I could around 180kg circa 400lb at one point. You get used too the pain . Don’t use padding because you will loose stability . You will be using singles unless you going quite light. I know Westside used to like them a lot.
Personally I would not do them , high injury risk for very little gain and front squats are much harder.
If you have good flexibility squats for quads, deadlift variations for everything else. At least for maximal strength. If you could do the sandbag version it will limit the load , work your abs like you possibly want and give some quad work too. It’s harder than the barbell version (safer too) as the bag will get much bigger than a barbell.
I believe they test and build a certain strenght that you can’t achieve with other exercises like regular squats and deadlifts.

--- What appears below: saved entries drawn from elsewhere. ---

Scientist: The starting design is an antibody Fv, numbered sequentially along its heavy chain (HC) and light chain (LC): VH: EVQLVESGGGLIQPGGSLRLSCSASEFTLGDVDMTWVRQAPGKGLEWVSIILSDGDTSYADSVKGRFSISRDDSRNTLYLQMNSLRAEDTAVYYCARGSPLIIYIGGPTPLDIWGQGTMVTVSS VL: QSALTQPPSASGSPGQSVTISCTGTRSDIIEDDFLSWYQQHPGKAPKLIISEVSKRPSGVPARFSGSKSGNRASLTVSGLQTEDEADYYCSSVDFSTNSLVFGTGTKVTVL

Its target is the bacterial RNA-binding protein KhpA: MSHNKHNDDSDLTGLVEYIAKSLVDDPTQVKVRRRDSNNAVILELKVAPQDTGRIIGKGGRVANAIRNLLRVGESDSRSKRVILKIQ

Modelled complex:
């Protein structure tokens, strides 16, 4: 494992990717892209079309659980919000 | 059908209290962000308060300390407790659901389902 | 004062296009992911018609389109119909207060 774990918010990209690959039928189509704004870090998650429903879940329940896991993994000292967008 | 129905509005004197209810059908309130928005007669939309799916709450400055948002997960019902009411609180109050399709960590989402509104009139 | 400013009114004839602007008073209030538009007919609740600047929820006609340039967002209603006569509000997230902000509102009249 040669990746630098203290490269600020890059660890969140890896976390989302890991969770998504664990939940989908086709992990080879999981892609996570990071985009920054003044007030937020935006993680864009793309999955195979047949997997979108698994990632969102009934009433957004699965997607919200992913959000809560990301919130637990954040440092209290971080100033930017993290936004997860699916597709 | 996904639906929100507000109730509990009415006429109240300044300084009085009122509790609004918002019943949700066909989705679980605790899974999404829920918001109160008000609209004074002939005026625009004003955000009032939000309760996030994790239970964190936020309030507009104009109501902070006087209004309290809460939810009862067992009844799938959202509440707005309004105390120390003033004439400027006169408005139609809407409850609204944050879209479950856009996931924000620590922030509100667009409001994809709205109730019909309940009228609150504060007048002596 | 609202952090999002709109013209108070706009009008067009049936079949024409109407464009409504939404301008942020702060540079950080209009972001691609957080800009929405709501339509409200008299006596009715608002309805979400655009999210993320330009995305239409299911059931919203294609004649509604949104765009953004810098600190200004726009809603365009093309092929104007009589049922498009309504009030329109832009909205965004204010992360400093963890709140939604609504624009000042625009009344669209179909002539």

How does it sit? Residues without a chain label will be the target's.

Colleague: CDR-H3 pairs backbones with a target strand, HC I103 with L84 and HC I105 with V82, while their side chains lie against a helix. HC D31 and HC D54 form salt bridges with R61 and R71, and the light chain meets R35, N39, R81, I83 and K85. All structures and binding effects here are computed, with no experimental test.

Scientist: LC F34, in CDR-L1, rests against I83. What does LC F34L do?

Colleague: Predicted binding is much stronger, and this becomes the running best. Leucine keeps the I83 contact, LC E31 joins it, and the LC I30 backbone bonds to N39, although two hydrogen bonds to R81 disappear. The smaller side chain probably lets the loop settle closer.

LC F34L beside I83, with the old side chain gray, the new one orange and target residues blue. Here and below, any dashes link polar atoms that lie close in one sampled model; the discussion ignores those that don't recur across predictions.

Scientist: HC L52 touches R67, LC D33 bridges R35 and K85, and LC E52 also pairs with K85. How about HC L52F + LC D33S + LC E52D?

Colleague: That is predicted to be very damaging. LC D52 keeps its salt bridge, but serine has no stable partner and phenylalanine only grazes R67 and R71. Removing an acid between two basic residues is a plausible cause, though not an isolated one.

They build your back in a special way and are for me a secret weapon get really strong and not only in a certain movement.

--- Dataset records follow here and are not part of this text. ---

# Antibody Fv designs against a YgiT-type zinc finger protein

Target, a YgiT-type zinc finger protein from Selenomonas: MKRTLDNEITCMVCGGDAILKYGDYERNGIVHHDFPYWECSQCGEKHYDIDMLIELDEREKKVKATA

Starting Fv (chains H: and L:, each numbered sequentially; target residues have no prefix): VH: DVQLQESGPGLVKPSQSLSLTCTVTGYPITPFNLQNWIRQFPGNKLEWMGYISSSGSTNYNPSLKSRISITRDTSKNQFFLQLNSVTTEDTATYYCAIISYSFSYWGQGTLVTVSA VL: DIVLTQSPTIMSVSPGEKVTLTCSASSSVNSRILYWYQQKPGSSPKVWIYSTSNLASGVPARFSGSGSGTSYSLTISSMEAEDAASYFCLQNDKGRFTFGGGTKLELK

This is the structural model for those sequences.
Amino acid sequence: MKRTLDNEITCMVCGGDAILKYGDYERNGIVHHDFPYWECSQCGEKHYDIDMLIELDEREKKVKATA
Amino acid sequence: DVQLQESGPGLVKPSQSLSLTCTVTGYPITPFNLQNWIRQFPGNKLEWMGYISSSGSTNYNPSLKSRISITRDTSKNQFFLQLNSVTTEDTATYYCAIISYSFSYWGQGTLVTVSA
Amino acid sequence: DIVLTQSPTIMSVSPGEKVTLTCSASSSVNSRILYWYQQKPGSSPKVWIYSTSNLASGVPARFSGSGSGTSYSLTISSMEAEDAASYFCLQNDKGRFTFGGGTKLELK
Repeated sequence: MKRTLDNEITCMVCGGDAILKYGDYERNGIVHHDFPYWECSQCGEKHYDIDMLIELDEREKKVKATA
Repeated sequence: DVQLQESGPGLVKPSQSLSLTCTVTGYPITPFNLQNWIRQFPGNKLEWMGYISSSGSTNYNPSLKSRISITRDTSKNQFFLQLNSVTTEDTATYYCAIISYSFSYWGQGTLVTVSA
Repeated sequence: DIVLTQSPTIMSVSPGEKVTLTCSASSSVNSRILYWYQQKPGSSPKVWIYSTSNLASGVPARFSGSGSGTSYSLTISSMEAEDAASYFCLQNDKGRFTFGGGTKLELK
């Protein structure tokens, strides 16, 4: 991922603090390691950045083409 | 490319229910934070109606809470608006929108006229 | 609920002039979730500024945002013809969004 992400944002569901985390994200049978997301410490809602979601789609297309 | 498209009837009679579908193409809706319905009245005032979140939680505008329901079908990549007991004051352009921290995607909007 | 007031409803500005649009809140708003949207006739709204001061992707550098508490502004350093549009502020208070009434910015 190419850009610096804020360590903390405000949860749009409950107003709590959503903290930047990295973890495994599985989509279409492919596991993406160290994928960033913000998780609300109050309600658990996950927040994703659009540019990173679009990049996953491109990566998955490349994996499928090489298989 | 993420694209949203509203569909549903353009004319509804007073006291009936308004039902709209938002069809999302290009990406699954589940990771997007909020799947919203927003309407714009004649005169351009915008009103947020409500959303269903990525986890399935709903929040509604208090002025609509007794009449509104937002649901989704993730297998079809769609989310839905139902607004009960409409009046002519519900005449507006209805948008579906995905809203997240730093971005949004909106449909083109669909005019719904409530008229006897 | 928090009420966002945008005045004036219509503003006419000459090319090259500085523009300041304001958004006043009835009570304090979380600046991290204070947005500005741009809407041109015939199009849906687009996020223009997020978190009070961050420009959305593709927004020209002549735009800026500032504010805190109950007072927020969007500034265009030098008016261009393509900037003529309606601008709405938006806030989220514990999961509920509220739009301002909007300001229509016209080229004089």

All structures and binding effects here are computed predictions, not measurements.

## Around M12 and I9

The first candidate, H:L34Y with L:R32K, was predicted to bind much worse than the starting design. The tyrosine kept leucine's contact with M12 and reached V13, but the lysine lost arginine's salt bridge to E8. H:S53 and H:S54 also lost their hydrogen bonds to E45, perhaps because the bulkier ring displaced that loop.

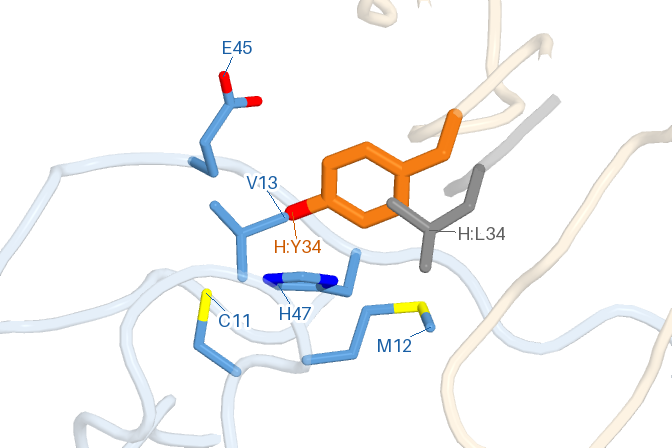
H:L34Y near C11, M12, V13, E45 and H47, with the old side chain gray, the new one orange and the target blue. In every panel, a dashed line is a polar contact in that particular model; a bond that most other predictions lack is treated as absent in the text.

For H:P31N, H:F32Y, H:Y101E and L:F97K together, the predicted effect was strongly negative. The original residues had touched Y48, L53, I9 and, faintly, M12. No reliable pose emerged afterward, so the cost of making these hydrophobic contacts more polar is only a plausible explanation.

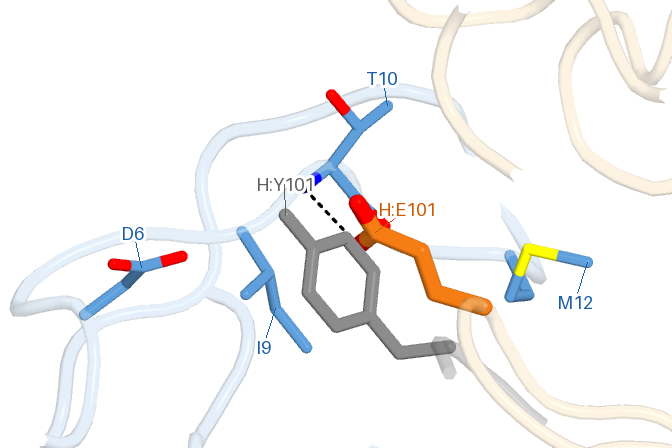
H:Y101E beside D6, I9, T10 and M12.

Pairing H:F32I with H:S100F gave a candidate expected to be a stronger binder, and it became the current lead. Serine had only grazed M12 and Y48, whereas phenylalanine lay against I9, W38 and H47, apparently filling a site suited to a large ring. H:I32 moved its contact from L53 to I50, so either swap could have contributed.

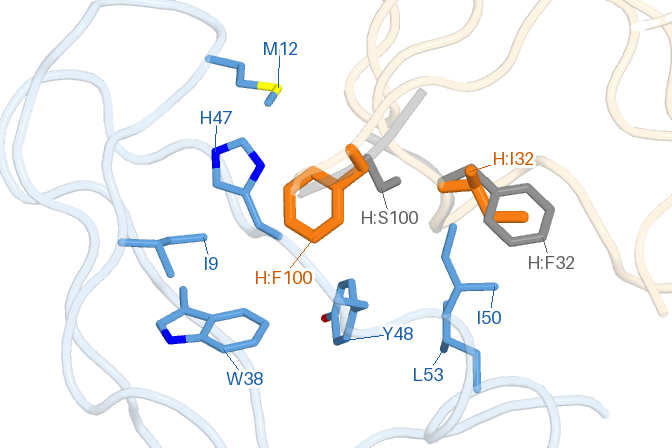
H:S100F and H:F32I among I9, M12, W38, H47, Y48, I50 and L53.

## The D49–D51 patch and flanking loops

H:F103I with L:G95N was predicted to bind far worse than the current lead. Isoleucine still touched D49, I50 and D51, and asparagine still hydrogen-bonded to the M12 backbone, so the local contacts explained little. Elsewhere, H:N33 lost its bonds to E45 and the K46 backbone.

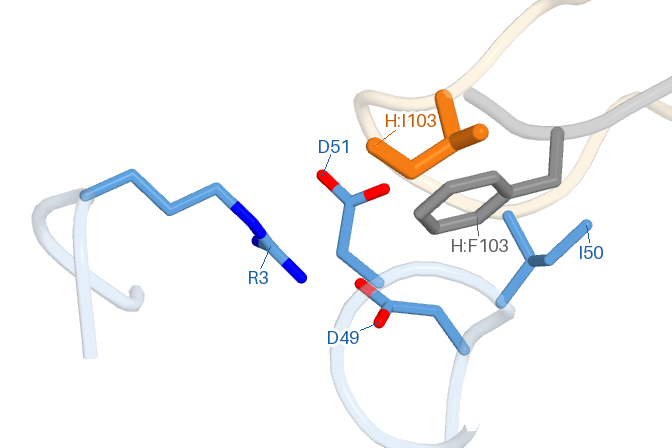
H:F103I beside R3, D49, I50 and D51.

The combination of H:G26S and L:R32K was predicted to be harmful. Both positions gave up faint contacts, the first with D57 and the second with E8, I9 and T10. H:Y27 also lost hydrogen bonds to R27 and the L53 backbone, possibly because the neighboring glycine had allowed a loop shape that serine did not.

Something else I like to do to build tightness in the back and leg drive during deadlifts is to do zercher squats from pins using my deadlift stance.

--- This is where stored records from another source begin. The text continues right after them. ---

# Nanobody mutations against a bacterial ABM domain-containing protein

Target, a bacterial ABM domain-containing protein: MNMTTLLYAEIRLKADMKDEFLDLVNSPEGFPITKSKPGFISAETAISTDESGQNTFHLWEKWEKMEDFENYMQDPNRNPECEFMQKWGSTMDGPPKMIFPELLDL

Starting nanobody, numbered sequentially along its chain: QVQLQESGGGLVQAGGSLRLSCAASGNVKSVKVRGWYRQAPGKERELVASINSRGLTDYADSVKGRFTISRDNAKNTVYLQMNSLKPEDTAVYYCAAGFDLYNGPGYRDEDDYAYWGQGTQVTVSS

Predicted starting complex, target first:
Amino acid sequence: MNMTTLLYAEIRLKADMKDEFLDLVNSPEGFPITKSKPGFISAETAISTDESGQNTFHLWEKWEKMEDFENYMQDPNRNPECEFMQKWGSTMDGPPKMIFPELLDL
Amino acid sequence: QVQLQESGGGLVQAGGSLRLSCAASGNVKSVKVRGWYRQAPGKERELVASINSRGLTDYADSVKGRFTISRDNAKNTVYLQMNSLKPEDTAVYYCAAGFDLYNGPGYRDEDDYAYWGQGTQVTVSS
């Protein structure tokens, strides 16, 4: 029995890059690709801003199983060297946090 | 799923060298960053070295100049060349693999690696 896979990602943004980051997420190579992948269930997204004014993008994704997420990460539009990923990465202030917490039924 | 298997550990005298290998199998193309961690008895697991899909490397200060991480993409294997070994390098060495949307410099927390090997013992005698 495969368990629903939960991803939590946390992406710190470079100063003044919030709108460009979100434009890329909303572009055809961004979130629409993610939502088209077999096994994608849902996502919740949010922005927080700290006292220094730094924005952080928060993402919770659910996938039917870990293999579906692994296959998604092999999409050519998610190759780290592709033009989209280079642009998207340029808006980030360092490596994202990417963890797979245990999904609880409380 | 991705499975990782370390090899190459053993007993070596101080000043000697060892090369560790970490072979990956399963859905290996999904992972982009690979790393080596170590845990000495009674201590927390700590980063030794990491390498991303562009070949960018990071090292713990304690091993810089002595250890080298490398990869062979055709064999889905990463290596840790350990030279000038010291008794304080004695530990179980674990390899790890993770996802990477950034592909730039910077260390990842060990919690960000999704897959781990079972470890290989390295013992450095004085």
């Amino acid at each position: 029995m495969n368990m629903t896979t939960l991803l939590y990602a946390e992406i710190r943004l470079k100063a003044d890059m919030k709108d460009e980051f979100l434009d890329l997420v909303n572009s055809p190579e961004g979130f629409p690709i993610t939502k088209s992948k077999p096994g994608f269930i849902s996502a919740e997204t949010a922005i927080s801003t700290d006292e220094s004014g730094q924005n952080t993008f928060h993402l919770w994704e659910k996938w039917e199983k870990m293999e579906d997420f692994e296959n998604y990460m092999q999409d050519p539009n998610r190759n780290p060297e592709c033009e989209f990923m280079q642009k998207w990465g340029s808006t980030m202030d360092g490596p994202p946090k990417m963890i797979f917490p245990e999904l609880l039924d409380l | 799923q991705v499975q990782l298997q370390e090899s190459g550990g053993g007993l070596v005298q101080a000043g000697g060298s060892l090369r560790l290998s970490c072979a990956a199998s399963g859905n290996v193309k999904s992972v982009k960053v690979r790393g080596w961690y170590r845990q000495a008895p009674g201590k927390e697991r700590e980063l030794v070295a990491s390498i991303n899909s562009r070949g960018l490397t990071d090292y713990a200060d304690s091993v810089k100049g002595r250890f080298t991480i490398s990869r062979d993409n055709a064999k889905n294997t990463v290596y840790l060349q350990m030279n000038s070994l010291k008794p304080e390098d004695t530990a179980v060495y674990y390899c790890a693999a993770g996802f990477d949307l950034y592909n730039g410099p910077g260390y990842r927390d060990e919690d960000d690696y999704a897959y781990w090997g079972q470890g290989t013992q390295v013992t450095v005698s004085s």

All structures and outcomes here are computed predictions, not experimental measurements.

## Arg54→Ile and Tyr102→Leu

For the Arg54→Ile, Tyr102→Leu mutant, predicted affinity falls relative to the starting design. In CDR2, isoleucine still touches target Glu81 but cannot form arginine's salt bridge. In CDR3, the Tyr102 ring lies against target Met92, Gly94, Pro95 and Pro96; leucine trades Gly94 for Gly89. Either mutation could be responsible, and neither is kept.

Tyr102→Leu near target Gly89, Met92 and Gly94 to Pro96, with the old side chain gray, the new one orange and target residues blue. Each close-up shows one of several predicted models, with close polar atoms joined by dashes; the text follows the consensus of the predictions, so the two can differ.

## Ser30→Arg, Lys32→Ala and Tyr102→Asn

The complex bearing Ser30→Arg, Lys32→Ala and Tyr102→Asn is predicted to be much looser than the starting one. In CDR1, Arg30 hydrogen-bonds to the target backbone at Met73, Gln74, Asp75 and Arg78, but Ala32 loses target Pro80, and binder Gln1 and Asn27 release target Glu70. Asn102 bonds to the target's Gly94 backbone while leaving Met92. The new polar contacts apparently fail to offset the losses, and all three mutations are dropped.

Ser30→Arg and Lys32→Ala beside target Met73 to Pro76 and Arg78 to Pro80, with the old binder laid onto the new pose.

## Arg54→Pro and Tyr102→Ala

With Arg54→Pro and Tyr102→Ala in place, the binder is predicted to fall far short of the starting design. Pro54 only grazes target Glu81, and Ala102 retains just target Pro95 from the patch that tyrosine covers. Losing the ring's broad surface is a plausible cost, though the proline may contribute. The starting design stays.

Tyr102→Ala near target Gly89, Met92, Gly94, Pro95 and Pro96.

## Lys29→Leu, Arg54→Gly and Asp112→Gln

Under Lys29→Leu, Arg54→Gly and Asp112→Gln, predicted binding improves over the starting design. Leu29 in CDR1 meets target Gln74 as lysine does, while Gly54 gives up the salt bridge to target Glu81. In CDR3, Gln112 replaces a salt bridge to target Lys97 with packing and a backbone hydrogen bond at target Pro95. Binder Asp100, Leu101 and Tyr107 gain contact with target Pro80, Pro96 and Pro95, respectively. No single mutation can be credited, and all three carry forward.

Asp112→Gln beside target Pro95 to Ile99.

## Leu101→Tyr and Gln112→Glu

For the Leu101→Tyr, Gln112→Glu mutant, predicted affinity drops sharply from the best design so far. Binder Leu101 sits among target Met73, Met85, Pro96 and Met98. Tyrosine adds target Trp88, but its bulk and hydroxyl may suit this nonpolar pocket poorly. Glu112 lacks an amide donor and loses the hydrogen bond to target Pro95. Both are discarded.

I set the pins up so that my hips are just a little below where they would be when deadlifting. I push my hips about as far back as I would when DLing so my knees start at about mid way over my foot.
It doesn’ t work the hams as hard as Zerchers GM’s, but the quads work hard to break the weight from the pins and back even harder to keep the weight from getting loose since you are sitting back a bit.
I actuallly had no issues doing this with seated zercher good mornings. Even worked up to 430lbs for a single that way. I used an axle though, which might have helped.
I did some today.
I can definitely feel how it would benefit. Didn’t go super heavy, and some elbow sleeves would be nice.
Overall, I like em. There is a short video over in my training log.
I love using Zercher Squats but I would not use at ME. It will do more harm then good. I would look to stick to the 5-8 range keep weight between 60-70% with perfect vertical form for the spine. I think you will see more of a benefit and less chance of a injury.
Watched your zercher squat video, they look good. They way you do them is a little like using a sandbag. Higher reps. Eventually you may want to go heavier. I would still recommend the sandbag , it allows the load to be lot lower while making the exercise more difficult. I would not bother with the elbow wraps , you may lose stability. I clasp m y hands they way you were too.
Absolutely keep it in the arsenal. It can do wonders for a leg day that you do not want to have spinal compression. With good form and weight selection it will have great benefits.
I found zerchers to be like front squats in the regard that the discomfort goes away with practice. A couple tips that will help is to keep the lats super tight so you can pull the weight against your body and also to really flex my arms hard. My biceps get a small pump after doing these because I squeeze my biceps so hard.